Лаэрт захлюпал носом.
— Не реви, — приказал Филипп.
— Это не я, — виновато сказал Лаэрт.
— А кто?
— Не знаю, — хлюпнул Лаэрт и зарыдал в три ручья. Они потекли на пол и залили гостиную. Система безопасности жилища пронзительно заверещала, угрожая потопом, наводнением и тысячью бед. Филипп ничего не предпринимал, хотя вода стояла уже по колено и по ее глади весело бежали бумажные кораблики. Квакали лягушки. Наконец он обратил внимание, что столик плавает.
— Почему здесь вода? — спросил он.
Лаэрт вытер глаза.
— Дождь на улице, — объяснил он и включил аварийную автосушку.

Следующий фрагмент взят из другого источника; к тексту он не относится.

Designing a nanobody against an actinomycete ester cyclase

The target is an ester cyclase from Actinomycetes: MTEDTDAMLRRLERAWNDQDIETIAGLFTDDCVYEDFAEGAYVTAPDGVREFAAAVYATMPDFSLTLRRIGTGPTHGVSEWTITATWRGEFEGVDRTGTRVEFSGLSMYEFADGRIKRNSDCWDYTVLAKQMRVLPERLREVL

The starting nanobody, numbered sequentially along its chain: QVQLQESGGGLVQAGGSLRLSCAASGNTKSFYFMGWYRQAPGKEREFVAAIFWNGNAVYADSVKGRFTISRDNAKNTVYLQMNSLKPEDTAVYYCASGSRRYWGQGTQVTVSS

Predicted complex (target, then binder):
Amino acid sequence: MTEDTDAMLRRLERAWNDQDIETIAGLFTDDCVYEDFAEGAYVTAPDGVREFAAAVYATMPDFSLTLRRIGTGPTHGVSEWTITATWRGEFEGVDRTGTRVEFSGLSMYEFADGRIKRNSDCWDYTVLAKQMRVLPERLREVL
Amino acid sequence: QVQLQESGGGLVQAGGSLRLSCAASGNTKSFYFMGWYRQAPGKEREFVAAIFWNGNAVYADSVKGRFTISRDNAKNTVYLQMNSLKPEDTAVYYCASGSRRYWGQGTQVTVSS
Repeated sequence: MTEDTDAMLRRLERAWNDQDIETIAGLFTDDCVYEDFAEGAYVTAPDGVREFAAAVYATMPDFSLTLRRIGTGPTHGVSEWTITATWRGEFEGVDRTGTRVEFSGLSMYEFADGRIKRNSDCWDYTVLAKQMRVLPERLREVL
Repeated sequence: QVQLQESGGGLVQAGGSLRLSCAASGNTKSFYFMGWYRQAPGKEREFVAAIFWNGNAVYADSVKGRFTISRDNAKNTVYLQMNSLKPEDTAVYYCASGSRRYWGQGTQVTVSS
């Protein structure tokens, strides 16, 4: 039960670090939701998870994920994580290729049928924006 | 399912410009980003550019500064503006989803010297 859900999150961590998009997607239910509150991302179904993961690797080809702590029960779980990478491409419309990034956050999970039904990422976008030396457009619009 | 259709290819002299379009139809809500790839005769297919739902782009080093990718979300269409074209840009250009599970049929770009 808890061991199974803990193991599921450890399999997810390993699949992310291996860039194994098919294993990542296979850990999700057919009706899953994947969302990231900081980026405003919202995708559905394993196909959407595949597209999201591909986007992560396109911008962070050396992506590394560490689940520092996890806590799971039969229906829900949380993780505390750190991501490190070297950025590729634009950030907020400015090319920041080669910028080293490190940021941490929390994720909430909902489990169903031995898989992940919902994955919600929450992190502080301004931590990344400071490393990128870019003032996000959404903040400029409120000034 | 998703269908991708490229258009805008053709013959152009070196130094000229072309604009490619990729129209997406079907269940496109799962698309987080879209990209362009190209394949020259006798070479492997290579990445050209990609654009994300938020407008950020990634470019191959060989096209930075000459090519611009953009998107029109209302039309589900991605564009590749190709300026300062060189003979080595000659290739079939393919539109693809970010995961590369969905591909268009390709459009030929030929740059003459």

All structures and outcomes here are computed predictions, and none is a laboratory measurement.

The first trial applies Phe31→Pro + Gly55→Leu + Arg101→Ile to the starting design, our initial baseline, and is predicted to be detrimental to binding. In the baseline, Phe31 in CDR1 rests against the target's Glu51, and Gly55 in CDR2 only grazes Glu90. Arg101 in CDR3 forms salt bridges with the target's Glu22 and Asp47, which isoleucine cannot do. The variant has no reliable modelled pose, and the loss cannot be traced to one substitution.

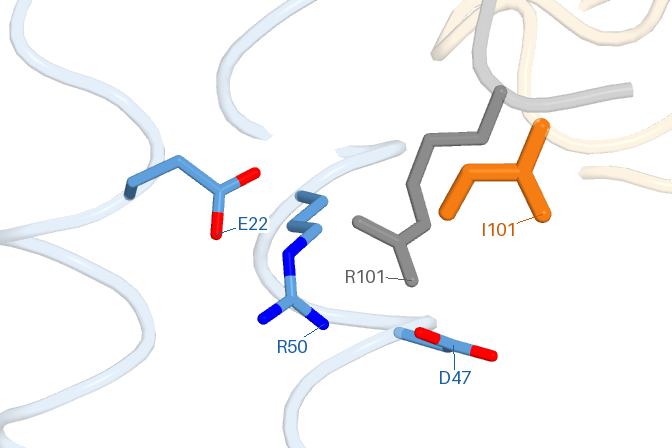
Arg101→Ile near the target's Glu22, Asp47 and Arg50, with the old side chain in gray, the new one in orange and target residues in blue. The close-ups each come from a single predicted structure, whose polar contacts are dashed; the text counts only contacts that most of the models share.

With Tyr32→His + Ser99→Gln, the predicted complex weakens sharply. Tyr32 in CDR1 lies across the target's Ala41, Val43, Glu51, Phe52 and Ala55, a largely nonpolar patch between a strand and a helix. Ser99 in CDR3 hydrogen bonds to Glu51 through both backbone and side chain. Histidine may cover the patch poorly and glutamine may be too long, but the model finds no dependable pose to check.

— Я ее найду, — не слыша его, пообещал Филипп. — Я должен с ней поговорить. Ты радо? — спросил он у зеркала.
«Пушистый был прав, — подумал Лаэрт, — он не в себе».

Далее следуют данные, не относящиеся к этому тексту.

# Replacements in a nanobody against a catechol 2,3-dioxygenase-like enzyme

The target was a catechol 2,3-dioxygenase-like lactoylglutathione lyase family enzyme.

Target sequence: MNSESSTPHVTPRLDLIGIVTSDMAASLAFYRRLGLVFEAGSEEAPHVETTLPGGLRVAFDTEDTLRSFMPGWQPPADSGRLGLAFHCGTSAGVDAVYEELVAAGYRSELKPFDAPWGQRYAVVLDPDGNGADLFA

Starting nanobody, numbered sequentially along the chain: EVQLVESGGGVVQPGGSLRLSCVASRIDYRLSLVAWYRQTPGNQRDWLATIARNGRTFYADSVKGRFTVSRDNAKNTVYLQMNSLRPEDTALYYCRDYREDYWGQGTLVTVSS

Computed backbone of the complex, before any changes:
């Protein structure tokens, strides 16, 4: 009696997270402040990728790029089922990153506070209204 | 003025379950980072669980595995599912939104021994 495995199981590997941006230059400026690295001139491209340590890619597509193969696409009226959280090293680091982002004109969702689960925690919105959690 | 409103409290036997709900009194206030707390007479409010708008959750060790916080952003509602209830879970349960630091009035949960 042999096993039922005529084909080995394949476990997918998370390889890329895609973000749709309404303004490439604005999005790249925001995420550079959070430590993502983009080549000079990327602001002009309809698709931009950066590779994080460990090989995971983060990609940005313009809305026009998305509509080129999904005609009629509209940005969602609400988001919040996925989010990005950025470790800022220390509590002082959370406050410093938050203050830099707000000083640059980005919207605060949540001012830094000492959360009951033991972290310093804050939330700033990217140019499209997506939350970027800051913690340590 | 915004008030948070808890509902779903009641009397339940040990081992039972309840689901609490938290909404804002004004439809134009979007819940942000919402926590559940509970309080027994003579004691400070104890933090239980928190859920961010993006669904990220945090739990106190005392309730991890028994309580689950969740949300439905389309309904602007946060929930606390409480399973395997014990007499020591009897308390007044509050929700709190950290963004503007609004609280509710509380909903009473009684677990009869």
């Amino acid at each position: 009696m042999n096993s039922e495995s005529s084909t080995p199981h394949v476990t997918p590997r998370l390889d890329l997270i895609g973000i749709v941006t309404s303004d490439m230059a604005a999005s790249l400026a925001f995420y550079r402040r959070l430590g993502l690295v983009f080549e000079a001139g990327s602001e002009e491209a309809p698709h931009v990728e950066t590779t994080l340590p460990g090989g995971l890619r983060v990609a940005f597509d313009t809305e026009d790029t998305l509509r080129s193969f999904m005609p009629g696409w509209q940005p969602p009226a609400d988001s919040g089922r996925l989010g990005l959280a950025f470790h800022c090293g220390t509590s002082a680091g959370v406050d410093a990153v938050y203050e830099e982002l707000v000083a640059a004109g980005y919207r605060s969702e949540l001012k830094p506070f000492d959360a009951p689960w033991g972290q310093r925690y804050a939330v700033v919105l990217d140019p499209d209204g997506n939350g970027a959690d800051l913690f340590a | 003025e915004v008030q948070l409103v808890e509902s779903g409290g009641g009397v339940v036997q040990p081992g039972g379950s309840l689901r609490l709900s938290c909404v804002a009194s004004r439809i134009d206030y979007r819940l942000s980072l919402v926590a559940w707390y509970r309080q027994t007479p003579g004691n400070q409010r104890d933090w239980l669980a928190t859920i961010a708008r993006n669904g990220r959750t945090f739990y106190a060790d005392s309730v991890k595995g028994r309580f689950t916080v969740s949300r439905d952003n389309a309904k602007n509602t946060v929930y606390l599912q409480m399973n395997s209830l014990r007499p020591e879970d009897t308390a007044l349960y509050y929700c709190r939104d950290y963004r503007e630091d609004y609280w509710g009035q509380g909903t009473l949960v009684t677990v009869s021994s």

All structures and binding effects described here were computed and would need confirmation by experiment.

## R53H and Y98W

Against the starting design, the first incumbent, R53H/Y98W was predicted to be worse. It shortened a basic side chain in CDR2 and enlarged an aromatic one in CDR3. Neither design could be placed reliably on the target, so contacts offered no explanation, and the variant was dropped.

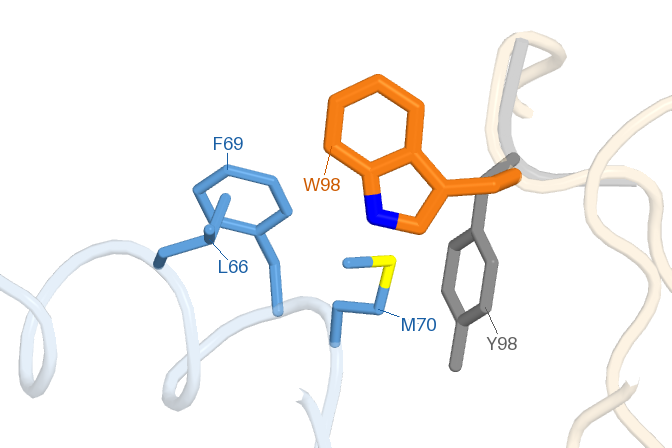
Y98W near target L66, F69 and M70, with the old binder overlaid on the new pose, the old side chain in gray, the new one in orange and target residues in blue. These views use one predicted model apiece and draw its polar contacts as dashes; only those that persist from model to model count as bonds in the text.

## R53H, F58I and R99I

Филипп облачился в черный джемпер и брюки из джинсовой парчи. Он явно был угнетен и не старался скрыть этого. Когда Лаэрт предложил ему на всякий случай взять с собой дырокол, Филипп отстранил его лапу от себя; также он не захотел, чтобы верный вампир провожал его на крышу, где стоял истребитель.
Сон тридцатый
Филипп стоял у края крыши. Ветер шевелил его непокорные волосы. Тяжелые облака ползли по небу, но ни капли дождя не падало из них. Истребитель, в полной боевой готовности, молча дожидался своего хозяина.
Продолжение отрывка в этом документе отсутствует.